This paper addresses causal inference from observational data in privacy-sensitive settings. We propose a two-stage covariate-balancing weighted estimation method with differential privacy guarantees. Without accessing raw covariates, our approach embeds an ε-differential privacy mechanism into the inverse probability weighting (IPW) framework and incorporates explicit covariate balance constraints into the weight optimization. To our knowledge, this is the first method to jointly integrate differential privacy and covariate balancing—achieving unbiased treatment effect estimation while strictly satisfying ε-differential privacy. Theoretically, the estimator maintains consistency and attains optimal convergence rates; it further supports statistically valid point estimation and confidence interval construction with finite-sample guarantees. Both theoretical analysis and empirical evaluation demonstrate that our method achieves superior trade-offs among bias, variance, and privacy loss compared to existing approaches.
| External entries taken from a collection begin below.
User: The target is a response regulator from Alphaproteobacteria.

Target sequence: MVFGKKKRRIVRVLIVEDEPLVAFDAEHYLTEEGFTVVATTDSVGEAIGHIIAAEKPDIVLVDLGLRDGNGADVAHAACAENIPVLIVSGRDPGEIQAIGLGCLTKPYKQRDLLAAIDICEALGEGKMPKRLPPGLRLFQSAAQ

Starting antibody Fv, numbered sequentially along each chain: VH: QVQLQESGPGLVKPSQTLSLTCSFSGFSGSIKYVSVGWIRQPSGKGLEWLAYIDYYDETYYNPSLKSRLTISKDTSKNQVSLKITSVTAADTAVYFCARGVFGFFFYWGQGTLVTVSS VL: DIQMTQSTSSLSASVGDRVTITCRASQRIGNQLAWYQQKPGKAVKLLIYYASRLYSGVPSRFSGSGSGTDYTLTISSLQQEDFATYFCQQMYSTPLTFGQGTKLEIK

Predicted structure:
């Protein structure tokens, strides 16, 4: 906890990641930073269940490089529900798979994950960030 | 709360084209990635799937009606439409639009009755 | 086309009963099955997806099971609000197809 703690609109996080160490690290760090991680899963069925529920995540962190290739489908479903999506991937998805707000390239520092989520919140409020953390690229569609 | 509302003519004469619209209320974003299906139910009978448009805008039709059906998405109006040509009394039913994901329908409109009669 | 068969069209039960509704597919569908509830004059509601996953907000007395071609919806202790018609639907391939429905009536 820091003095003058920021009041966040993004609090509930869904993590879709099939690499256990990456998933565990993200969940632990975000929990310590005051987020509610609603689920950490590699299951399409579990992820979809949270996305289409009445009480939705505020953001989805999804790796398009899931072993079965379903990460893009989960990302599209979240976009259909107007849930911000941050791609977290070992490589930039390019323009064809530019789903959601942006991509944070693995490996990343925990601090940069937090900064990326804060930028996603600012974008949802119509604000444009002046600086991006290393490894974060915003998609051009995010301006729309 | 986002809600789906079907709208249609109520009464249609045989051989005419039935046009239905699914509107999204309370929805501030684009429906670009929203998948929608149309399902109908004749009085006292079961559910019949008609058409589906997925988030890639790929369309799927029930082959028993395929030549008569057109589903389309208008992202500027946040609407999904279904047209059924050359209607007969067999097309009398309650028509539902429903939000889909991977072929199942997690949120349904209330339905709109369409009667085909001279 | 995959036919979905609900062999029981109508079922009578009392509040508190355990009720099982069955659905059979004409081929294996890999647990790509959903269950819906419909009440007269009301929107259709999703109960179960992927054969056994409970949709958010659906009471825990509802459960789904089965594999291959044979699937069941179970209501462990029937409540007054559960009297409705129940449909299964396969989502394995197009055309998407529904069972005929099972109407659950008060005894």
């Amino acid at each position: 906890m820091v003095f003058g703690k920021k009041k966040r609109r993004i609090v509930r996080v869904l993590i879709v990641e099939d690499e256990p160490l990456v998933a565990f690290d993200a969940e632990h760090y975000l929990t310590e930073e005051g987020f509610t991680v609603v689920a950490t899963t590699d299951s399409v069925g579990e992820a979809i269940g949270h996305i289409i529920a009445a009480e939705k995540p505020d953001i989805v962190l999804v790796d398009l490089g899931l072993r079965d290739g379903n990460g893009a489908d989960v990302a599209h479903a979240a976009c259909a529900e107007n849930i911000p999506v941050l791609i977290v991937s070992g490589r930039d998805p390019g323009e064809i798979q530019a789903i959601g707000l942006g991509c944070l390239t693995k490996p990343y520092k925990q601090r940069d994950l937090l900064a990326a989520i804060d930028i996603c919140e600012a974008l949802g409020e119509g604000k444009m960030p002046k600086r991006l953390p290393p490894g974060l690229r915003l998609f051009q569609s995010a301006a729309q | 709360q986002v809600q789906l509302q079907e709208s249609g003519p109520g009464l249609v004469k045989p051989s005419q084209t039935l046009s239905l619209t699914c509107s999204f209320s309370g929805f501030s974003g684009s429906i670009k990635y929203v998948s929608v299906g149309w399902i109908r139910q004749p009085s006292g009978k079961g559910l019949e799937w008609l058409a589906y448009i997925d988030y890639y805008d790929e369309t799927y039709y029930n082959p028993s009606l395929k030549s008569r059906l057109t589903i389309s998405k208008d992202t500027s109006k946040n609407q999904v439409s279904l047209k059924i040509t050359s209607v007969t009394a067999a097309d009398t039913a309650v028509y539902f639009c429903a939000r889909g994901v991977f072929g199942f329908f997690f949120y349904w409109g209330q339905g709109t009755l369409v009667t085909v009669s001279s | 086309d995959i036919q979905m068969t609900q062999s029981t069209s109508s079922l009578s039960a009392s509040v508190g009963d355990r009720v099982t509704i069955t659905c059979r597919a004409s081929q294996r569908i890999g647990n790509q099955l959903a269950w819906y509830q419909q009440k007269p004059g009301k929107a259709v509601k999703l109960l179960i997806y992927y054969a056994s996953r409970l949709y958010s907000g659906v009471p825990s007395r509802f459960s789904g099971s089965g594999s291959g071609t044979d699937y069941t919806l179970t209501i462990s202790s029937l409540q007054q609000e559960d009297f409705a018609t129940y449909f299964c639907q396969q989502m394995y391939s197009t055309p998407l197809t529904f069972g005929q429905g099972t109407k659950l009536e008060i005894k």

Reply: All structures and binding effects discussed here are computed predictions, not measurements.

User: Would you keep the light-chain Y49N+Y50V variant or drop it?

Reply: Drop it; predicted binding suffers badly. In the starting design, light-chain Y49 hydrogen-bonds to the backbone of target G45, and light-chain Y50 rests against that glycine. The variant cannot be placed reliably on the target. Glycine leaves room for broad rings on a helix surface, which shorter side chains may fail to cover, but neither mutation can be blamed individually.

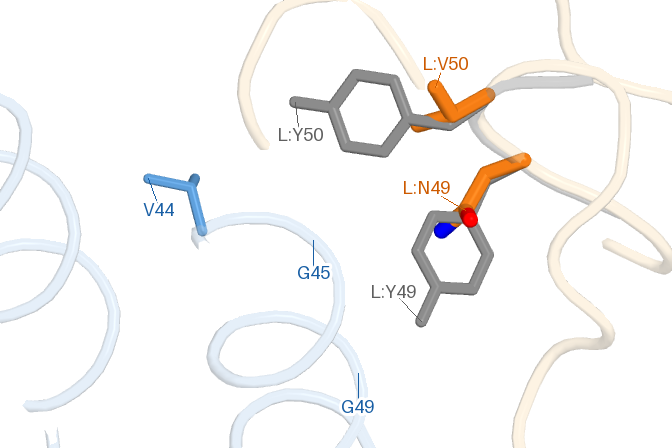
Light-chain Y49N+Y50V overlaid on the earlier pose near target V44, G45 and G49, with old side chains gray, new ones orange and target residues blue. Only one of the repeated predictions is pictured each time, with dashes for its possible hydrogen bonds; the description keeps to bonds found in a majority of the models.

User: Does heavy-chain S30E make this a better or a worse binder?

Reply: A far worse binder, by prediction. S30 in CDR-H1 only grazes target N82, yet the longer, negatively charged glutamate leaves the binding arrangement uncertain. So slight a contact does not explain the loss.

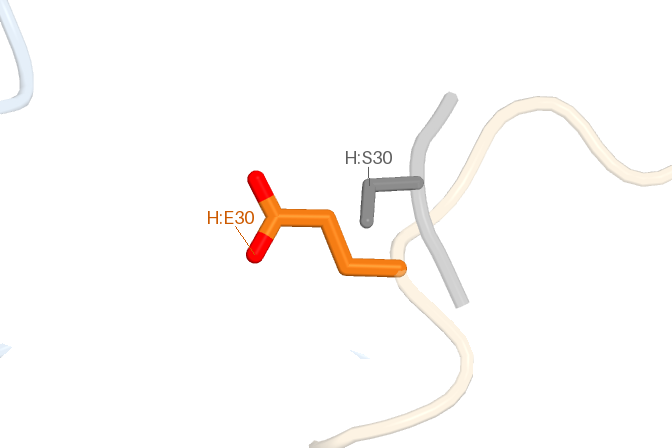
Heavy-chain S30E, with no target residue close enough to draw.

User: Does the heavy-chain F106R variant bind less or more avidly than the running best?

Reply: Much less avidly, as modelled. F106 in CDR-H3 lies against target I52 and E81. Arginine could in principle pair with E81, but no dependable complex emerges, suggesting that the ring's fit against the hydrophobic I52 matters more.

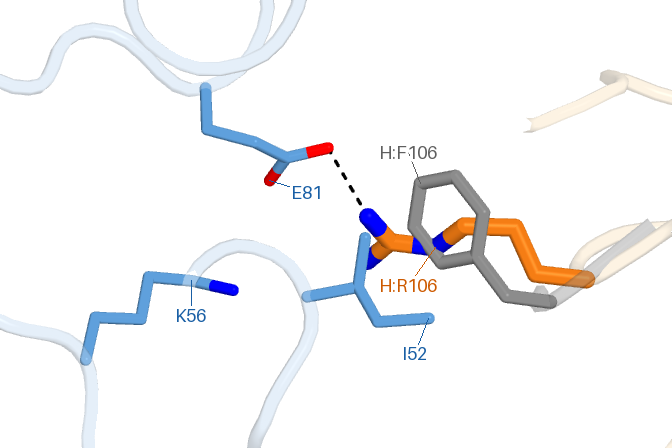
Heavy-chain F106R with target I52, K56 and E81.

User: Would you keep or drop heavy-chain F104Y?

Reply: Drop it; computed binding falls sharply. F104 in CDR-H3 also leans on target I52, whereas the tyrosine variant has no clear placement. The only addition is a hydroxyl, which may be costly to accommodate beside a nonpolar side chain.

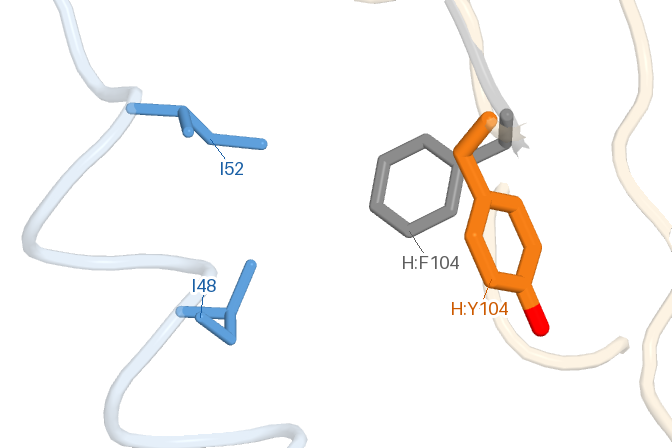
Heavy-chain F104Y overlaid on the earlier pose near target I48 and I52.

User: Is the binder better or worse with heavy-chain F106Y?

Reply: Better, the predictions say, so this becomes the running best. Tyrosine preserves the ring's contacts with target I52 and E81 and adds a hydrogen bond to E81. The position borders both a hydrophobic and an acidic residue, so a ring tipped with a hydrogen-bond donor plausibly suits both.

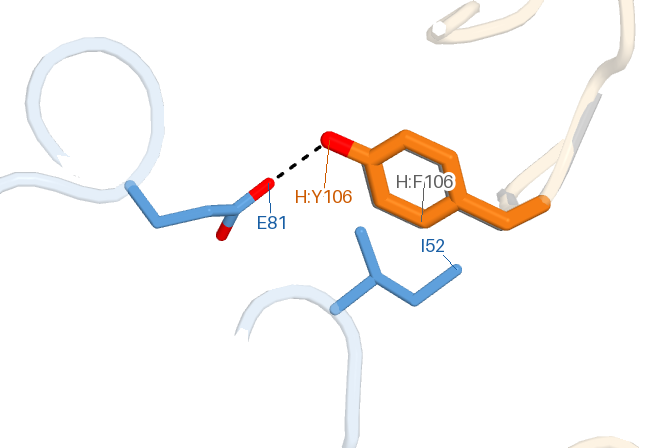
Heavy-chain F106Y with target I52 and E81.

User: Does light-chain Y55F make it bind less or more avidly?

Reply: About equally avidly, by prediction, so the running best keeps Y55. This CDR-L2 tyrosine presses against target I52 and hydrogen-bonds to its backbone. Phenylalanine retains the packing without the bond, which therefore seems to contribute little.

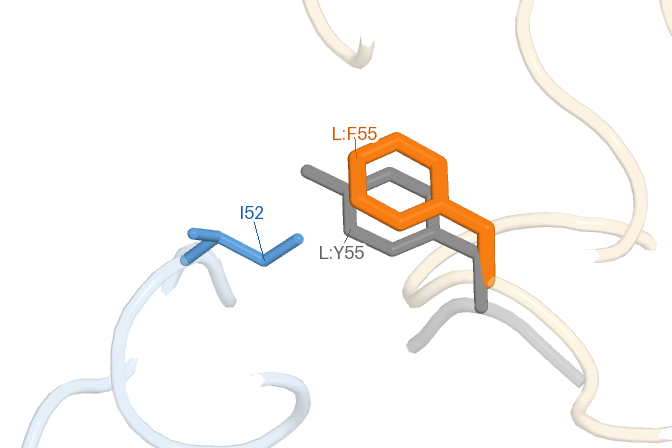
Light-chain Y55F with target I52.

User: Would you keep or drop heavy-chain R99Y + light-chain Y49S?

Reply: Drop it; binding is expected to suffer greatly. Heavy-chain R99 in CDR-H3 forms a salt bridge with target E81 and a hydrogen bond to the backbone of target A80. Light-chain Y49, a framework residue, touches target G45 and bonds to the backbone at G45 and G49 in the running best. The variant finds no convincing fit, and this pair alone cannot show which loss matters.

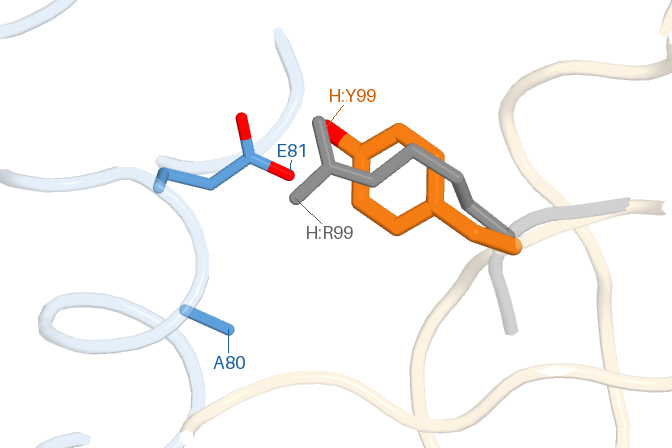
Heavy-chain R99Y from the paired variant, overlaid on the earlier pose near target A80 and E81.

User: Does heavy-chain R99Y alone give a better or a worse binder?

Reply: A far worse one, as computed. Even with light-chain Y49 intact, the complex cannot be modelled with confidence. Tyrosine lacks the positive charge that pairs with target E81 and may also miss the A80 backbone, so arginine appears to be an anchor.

Differential privacy is the leading mathematical framework for privacy protection, providing a probabilistic guarantee that safeguards individuals' private information when publishing statistics from a dataset. This guarantee is achieved by applying a randomized algorithm to the original data, which introduces unique challenges in data analysis by distorting inherent patterns. In particular, causal inference using observational data in privacy-sensitive contexts is challenging because it requires covariate balance between treatment groups, yet checking the true covariates is prohibited to prevent leakage of sensitive information. In this article, we present a differentially private two-stage covariate balancing weighting estimator to infer causal effects from observational data. Our algorithm produces both point and interval estimators with statistical guarantees, such as consistency and rate optimality, under a given privacy budget.